1802d7f8-a461-4b0a-8a99-0eac9ed1b534

Closed

EPSRC
EPSRC
EPSRC
EPSRC
EPSRC

£118,950

Feb. 1, 2016

Jan. 31, 2017

This University of Oxford led project will demonstrate the feasibility of producing ammonia, an energy vector with multiple applications, in a carbon free synthesis powered by renewable energy. This part of the study aims to simulate the electrochemical syntheses of ammonia from nitrogen and hydrogen/water.

Bulk models to represent the experimental systems in a realistic fashion At the first stage, we will focus on electrode materials with varying amounts of Samarium, namely Sm2-xSrxNiO4 (with x=0.4, 0.5, 0.8 and 1.2) and SmFe0.7Cu0.3- xNixO3 (with x=0, 0.1, 0.2 and 0.3), that have been reported in the literature. These systems have been characterized experimentally and shown a strong difference in catalytic activity towards electrochemical synthesis of ammonia. Aim of the computational simulations is to understand the difference in activity in order to help decision making on potential improved experimental systems and/or predict trends in catalytic activity.

To succeed in this ambitions, a broad skill set of computational modelling techniques is required. As this might become a re-appearing pattern for newly identified materials or potential catalysts, we'll establish a protocol that can be followed for any new material of interest for the electrodes This will form the basis for the work undertaken in the first part of the project.
- Generation of starting structure of bulk material based on available experimental evidence
- Monte Carlo (MC) simulations (using the in-house code DL_MONTE ) to the thermodynamically stable phase
- Validation of the model by theoretical reproduction of bulk properties, e.g. the ionic conductivity with Adaptive Kinetic Monte Carlo (AKMC) techniques (using the in-house code DL_AKMC )

Establishing a bulk structure is key for validation of most experimental values. The reactivity of the electrode, however, depends on the catalytically active surface. In the secnd part of the project, we'll therefore establishe a reliable and reproducible protocol to generate different crystal surfaces and determine the likelihood of their appearance in the experimental systems (using the in-house code DL_POLY , and/or CRYSTAL)To keep the computational efficiency as low as possible, we'll establish realistic, but still efficient representations of the systems of interest by using a cutting cluster approach.

In the third part of the study, we'll use these representations to study the reactivity at the interface, taking into account different competing reactions:We'll simulate the catalytic conversion of nitrogen to ammonia, which is the reaction we are actually interested in. In addition, we'll investigate potential competing reaction like the generation of hydrogen at the cathode (2H+ + 2e- -> H2), reducing the Faradaic efficiency of the MEAs. Namely, we will evaluate the influence of the electrolyte, and/or electromagnetic fields on the reaction energies, but also on the geometries (an effect that is normally neglected).
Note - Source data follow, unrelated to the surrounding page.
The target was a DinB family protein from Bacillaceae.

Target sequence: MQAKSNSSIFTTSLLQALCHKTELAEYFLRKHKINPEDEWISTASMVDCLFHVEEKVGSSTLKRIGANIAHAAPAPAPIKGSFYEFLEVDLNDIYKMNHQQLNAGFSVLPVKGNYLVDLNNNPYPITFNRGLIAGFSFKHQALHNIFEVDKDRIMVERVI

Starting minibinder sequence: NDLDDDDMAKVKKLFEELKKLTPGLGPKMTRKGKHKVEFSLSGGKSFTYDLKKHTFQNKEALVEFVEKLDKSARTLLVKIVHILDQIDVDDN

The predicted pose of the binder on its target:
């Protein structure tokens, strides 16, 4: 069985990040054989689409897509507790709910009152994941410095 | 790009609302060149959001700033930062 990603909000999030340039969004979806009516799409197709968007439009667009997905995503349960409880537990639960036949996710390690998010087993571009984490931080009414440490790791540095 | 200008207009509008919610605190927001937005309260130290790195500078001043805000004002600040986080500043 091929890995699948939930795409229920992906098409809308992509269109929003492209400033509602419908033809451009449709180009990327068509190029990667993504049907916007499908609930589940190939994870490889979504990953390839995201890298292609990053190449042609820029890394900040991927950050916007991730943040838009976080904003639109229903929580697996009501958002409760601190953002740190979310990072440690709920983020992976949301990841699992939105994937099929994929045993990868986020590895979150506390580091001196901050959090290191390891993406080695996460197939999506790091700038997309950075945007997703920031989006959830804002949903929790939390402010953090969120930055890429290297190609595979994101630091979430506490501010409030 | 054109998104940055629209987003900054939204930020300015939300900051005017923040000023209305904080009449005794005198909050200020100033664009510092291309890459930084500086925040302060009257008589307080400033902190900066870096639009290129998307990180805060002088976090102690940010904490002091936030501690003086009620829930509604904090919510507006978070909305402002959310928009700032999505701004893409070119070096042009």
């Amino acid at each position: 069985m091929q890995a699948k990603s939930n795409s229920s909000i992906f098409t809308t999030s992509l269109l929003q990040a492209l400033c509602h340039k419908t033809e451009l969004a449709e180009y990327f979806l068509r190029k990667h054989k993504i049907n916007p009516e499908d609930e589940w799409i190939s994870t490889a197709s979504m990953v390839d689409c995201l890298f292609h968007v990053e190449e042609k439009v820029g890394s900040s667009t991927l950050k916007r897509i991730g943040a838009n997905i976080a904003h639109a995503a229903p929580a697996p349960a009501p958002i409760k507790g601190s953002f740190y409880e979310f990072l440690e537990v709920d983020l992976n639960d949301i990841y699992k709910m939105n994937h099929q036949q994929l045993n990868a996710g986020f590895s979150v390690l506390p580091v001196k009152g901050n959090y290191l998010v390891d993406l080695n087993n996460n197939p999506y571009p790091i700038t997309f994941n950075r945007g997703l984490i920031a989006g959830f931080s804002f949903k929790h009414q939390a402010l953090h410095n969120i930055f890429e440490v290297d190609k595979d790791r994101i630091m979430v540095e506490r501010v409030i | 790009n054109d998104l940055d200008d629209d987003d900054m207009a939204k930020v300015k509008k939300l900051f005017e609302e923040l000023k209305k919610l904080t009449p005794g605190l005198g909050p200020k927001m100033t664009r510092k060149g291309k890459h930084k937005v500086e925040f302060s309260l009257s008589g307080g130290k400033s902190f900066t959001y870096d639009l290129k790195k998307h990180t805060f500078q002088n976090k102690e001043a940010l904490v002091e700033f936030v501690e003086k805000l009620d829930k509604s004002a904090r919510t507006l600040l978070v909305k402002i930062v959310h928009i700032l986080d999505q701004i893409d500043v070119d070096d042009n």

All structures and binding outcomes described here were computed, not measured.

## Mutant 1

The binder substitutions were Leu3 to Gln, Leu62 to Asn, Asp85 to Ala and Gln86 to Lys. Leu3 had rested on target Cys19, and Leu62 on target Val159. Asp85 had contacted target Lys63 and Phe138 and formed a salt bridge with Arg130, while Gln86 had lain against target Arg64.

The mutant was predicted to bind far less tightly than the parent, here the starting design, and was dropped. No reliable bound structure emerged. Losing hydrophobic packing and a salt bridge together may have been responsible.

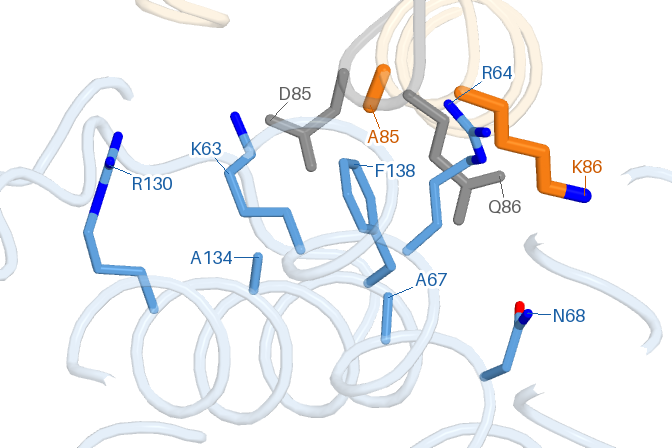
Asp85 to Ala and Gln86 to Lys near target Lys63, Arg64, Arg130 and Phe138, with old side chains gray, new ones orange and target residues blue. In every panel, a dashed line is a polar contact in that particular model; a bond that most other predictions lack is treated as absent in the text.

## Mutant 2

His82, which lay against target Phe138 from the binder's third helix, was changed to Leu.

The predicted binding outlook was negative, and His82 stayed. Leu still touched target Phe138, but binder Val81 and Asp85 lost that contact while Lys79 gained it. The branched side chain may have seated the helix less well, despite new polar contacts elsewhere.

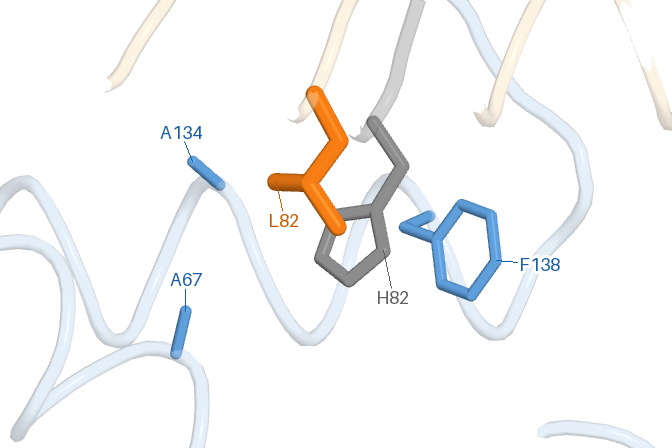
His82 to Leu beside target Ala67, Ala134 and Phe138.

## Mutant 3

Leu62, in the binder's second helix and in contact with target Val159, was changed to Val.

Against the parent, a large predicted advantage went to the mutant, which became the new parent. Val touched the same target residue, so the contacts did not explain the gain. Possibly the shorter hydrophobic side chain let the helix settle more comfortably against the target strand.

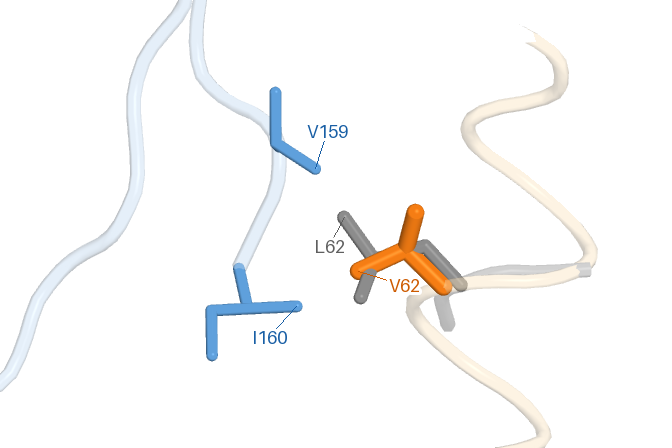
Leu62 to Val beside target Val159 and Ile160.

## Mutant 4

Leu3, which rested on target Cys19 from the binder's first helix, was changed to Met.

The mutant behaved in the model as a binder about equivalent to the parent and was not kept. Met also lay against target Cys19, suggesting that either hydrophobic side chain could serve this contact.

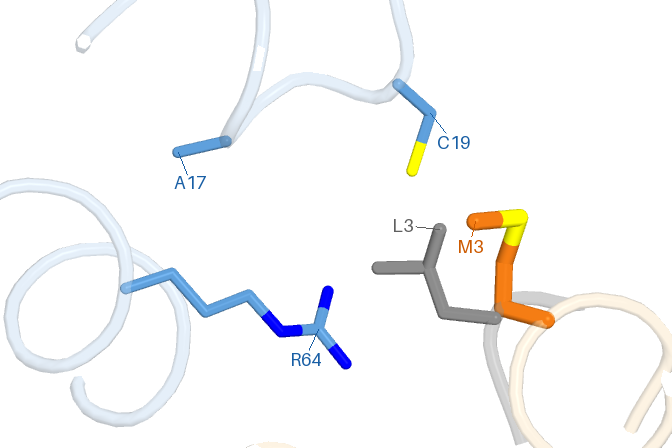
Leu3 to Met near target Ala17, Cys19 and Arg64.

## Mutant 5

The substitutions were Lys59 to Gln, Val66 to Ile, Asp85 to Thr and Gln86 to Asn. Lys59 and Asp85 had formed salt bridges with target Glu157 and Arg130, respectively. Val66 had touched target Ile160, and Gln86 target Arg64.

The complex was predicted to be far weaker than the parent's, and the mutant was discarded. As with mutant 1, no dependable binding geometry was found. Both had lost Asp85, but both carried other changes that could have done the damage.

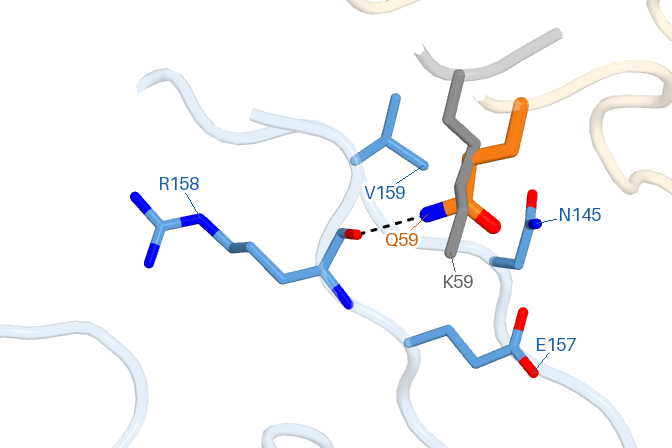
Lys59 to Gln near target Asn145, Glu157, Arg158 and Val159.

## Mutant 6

At the end of the project, we aim to be able to use computational simulations to understand and to be anle to make predictions on the difference in activity in a diverse group of materials in order to help decision making on potential improved experimental systems and/or predict trends in catalytic activity.

Potential Impact:
Ammonia is a commodity and the sole differentiators from the customers/market perspective are price and environmental impact. The business opportunity is to deliver a carbon-free production process for ammonia which can then be utilized a flexible asset for 4 sub-areas:
(i) Currently ammonia is used as a feedstock for the chemical industry. About 80% is used in the fertilizer industry with the remaining 20% being used in varied range of chemical pro-cesses and the plastics industry.
(ii) As an energy storage medium for heat and electricity, which can be turned into heat/electricity (via gas turbines or fuel cells) on demand. (short-medium opportunity)
(iii) A fuel for the transportation sector.
(iv) As a highly efficient hydrogen carrier, thereby supporting the implementation of the Hydrogen Economy.
There is currently no cost-competitive renewable based carbon-free synthetic route in the marketplace. If this technical feasibility study is successful, the impact for this new electrochemical synthesis method is
(a) Carbon-free,
(b) capable of integration with an intermittent energy source and
(c) achieves high efficiencies.
Thus, the key technology in such a synthesis and output from this work, will be the Membrane Electrode Assembly (MEA), which could be integrated with a source of
intermittent electricity generation.